Speaking at a panel event hosted by the Washington Institute for Near East Policy this February, the UAE’s ambassador to the US, Yousef Al Otaiba, said the Abraham Accords were done primarily to prevent Israeli annexation of the West Bank and keep the two-state solution alive.

“The reason it happened, the way it happened, at the time it happened was to prevent annexation,” he stated.

But as the death toll in Gaza climbed, little was said officially from the UAE about the Abraham Accords and how diplomatic ties can help the Palestinian cause.

The UAE appears to be shifting its focus even farther away from this issue and putting more emphasis on its bilateral relationship with Israel.

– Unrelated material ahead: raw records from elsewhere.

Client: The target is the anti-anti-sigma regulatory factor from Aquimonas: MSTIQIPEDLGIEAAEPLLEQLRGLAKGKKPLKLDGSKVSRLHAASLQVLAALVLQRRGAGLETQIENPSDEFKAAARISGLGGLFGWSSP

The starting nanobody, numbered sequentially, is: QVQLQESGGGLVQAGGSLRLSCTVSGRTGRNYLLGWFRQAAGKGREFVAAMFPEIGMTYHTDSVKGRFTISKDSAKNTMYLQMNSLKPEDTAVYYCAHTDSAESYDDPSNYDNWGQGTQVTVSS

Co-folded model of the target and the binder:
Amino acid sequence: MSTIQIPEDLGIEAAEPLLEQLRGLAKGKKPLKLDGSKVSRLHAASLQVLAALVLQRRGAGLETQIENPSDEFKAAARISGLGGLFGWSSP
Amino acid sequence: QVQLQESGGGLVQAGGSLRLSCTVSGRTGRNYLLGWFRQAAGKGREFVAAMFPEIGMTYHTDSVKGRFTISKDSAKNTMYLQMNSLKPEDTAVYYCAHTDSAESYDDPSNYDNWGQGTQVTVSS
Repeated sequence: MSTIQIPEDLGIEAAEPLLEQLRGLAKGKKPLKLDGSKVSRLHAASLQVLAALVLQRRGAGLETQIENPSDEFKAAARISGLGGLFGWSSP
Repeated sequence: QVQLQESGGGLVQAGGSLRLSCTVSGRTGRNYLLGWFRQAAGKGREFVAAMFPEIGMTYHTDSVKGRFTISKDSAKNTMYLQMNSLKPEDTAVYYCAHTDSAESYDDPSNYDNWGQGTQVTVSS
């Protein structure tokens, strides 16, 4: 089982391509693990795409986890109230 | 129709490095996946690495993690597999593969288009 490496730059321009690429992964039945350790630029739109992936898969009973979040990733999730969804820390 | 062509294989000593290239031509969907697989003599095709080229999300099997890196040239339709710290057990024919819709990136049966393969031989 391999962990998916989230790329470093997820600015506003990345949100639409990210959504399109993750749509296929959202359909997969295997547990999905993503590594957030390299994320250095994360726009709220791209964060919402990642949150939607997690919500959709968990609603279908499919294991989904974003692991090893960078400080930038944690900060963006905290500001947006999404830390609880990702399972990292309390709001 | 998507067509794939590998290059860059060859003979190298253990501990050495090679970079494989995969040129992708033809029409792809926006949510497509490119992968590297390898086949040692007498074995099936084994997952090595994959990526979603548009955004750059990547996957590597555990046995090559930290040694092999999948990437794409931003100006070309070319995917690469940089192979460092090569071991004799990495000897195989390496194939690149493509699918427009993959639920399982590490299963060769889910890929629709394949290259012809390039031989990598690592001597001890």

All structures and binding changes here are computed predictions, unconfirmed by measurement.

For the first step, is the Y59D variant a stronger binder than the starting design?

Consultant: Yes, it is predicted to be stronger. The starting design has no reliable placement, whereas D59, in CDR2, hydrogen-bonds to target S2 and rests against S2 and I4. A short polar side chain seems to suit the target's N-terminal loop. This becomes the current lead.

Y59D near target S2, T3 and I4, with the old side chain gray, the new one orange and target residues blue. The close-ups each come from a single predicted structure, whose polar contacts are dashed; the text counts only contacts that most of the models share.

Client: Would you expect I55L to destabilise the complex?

The Emirates has retained its ambassador in Israel.

“For sure what is happening in Gaza is a test but I don’t think it is an indication to step back,” Ebtesam al-Ketbi, president of the Emirates Policy Center, told Al Jazeera.

“This conflict now is between the Palestinians and the Israelis, it’s not between the Arabs,” al-Ketbi said, adding that recent events are certainly putting pressure on signatories to the agreements.

While the Emirates has tightly restricted official comments on the conflict in Israel and Palestine, in the UAE, where social media is tightly controlled, a war of public opinion is playing out to advance this shift.

A controversial cleric and vocal supporter of normalisation with Israel, Waseem Yousef, recently tweeted, “Hamas launches rockets from within civilian neighbourhoods and when the response comes Hamas cries ‘Where are the Arabs and Muslims’? You have made Gaza a graveyard for the innocent and children.”

تطلق #حماس صواريخ بين مساكن ومنازل الناس، وحينما يأتي الرد تتباكى #حماس وتصرخ أين العرب أين المسلمون؟

جعلتم #غزة مقبرة للأبرياء و الأطفال! أذيتم #مصر و #سيناء أحرقتم أعلام أغلب الدول العربية، شتمتم جميع الدول لم تحترموا أحداً، لم ترحموا طفلا ولاشيخا في #غزة #الإخوان_المسلمون وباء pic.twitter.com/daZV6a6sQb

— Dr. Waseem Yousef (@waseem_yousef) May 11, 2021

Al Jazeera reached out to Israel’s Foreign Ministry to discuss its bilateral relations with Bahrain and the UAE, but the ministry declined to comment on the matter.

The more cautious approach to relations is at odds with the more groundbreaking aspects of the Abraham Accords.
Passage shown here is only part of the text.